John Taylor, who dubbed himself "The Water Poet", was born on August 24, 1580. He died in 1654.

He spent much of his life as a Thames waterman[?] -- a member of the guild of boatmen that ferried passengers across the River Thames in London, in the days when the London Bridge was the only passage between the banks. He became a member of the ruling oligarchy of the guild, serving as its clerk; it is mainly through his writings that history is familiar with the watermen's disputes of 1641-42, in which an attempt was made to democratize the leadership of the Company. He details the uprisings in the pamphlets Iohn Taylors Manifestation ... and To the Right Honorable Assembly ... (Commons Petition), and in John Taylors Last Voyage and Adventure of 1641.

Taylor discusses the watermen's disputes with the theatre companies (who moved the theaters from the south bank to the north in 1612, depriving the ferries of traffic) in The True Cause of the Watermen's Suit Concerning Players (written in 1613 or 1614). He also addresses the coachmen, in his tracts An Errant Thief (1622) and The World Runnes on Wheeles (1623).

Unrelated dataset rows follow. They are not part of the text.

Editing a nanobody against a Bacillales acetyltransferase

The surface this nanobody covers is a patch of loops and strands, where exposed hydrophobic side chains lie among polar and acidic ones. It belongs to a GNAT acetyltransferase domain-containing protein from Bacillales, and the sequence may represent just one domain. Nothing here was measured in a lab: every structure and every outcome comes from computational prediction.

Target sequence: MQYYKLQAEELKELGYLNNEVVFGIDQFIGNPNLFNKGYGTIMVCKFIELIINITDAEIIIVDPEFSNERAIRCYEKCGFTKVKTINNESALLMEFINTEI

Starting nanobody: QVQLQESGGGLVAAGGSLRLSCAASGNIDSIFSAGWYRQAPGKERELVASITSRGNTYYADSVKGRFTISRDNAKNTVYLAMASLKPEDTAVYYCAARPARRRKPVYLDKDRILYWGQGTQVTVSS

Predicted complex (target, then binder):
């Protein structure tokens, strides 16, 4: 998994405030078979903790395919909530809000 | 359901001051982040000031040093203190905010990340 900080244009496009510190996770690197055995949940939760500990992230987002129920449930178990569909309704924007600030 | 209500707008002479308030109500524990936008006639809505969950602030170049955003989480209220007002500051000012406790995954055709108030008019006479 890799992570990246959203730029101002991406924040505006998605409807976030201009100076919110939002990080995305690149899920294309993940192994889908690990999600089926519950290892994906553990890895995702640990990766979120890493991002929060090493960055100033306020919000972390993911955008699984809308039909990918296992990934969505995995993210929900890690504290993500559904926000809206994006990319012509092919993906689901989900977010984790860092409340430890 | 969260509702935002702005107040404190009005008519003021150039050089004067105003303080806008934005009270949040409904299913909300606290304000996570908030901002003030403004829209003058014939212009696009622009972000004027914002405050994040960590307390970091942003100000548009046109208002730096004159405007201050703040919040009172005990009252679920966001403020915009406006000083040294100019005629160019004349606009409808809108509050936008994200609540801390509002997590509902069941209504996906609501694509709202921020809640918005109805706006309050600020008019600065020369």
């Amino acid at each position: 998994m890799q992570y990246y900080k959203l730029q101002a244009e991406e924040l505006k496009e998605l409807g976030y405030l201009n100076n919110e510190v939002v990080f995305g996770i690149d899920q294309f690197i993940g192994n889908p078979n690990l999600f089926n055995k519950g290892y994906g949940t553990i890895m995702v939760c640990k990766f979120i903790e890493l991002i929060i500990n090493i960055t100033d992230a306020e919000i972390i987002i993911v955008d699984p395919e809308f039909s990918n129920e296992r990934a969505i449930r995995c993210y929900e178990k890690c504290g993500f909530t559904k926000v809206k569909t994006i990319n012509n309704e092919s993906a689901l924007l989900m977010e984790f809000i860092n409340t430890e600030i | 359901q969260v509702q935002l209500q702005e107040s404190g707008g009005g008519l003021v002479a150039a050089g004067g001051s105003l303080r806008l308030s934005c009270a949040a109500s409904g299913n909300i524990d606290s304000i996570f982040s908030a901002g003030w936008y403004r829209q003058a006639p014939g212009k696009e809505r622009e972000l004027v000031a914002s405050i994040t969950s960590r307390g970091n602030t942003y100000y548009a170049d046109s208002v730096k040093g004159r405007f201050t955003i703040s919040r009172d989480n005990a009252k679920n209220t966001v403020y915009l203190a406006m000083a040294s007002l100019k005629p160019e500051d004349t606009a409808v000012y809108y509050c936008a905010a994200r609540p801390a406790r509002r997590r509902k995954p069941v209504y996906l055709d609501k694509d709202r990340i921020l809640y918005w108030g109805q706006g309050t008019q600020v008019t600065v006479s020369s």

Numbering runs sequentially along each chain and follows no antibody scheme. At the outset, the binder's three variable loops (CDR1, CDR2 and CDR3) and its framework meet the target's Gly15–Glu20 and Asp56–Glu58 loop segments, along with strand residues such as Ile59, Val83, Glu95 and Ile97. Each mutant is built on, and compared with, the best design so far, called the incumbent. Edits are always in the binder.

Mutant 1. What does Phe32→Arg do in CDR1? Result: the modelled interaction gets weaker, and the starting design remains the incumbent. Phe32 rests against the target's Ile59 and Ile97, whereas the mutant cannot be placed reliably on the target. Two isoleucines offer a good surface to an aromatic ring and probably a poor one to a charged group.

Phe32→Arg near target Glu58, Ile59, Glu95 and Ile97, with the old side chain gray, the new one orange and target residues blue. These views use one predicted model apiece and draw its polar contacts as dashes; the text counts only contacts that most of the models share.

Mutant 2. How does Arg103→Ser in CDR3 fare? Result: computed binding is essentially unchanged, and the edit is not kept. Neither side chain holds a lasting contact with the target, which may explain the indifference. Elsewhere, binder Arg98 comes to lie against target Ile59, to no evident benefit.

He was a prolific, if rough-hewn, writer with over one hundred and fifty publications in his lifetime. Many were gathered into the compilation All the Workes of John Taylor the Water Poet (London, 1630; facsimile reprint Scolar Press, Menston, Yorkshire, 1973); and The Spencer Society brought out their Works of John Taylor ... not included in the Folio edition of 1630 (5 volumes, 1870-78). Although his work was not sophisticated, he was a keen observer of people and styles in the seventeenth century, and as such his work is often studied by social historians.

On a note of trivia, Taylor is one of the few early authors of a palindrome that can be credited as such: in 1614, he wrote "Lewd did I live, & evil I did dwel."

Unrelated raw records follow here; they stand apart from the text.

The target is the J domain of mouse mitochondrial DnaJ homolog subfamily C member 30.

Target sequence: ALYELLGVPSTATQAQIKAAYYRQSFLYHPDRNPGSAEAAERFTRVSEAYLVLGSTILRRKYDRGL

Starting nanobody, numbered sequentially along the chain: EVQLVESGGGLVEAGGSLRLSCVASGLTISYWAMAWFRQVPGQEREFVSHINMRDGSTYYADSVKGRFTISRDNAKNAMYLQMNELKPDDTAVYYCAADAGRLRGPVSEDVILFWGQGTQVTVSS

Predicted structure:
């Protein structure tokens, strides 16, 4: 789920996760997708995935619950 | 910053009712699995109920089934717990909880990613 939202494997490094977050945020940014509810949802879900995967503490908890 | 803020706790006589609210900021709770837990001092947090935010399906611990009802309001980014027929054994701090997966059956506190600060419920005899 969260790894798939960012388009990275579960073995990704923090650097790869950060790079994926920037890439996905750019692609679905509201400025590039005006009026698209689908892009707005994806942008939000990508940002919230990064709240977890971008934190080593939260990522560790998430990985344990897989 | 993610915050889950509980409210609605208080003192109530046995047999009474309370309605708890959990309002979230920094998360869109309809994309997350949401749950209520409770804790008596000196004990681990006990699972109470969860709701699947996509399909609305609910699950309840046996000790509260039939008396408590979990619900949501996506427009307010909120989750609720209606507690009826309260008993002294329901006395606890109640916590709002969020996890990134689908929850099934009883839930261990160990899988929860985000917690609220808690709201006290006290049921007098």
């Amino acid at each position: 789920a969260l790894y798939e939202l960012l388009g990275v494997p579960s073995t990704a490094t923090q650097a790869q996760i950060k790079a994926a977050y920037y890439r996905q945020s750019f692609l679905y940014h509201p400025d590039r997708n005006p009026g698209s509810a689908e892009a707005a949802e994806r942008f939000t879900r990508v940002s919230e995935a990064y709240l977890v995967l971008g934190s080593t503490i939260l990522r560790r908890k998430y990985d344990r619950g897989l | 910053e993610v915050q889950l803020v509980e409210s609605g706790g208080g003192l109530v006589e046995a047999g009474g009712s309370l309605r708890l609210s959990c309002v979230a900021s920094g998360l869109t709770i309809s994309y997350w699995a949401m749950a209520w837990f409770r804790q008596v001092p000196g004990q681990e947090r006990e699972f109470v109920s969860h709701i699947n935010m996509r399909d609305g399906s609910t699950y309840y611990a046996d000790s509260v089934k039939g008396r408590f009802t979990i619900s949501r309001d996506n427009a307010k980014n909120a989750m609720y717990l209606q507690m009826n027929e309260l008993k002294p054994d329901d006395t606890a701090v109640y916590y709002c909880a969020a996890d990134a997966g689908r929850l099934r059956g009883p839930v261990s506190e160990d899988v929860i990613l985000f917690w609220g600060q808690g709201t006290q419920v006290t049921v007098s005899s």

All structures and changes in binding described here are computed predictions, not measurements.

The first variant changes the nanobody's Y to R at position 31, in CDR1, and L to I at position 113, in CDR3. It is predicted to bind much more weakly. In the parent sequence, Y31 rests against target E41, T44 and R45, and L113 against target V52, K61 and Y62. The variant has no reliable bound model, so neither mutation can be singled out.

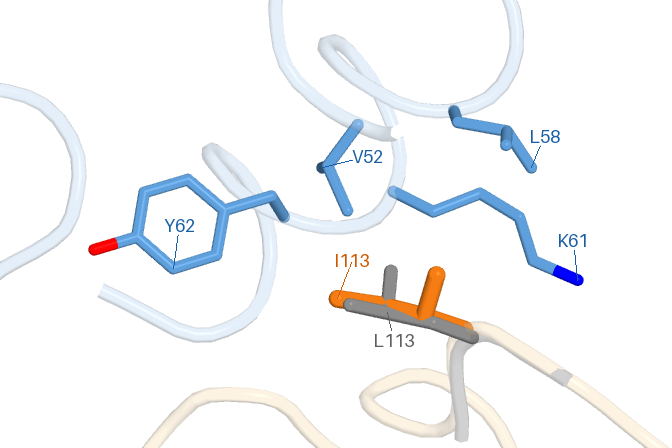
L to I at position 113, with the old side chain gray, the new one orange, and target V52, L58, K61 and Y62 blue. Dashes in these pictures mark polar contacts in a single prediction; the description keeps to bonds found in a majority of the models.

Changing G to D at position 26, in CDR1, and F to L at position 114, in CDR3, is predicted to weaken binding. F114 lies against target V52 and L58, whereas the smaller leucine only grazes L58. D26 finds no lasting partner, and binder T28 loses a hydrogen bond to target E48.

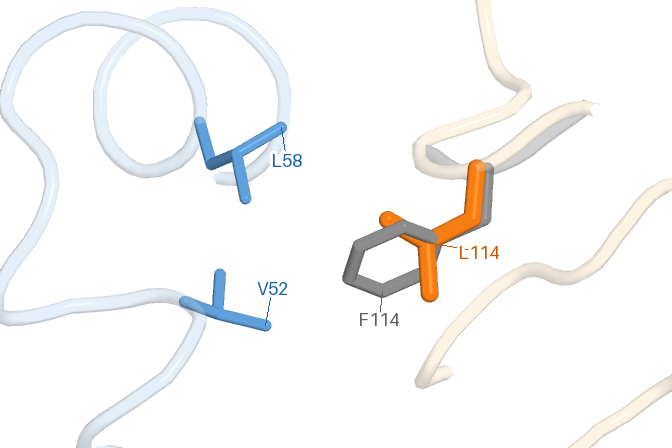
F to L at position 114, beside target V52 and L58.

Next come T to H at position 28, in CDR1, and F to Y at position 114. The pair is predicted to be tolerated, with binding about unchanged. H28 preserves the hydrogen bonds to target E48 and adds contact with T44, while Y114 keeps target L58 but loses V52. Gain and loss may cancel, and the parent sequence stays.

Many of Taylor's works were published by subscription[?]; i.e, he would propose a book, ask for contributors, and write it when he had enough subscribers to undertake the printing costs. He had more than sixteen hundred subscribers to The Pennylesse Pilgrimage; or, the Moneylesse Perambulation of John Taylor, alias the Kings Magesties Water-Poet; How He TRAVAILED on Foot from London to Edenborough in Scotland, Not Carrying any Money To or Fro, Neither Begging, Borrowing, or Asking Meate, Drinke, or Lodging., published in 1618. Those who defaulted on the subscription were chided the following year in an scathing brochure entitled A Kicksey Winsey, or, A Lerry Come-Twang, which he issued in the following year.

By wondrous accident perchance one may
Grope out a needle in a load of hay;
And though a white crow be exceedingly rare,
A blind man may, by fortune, catch a hare.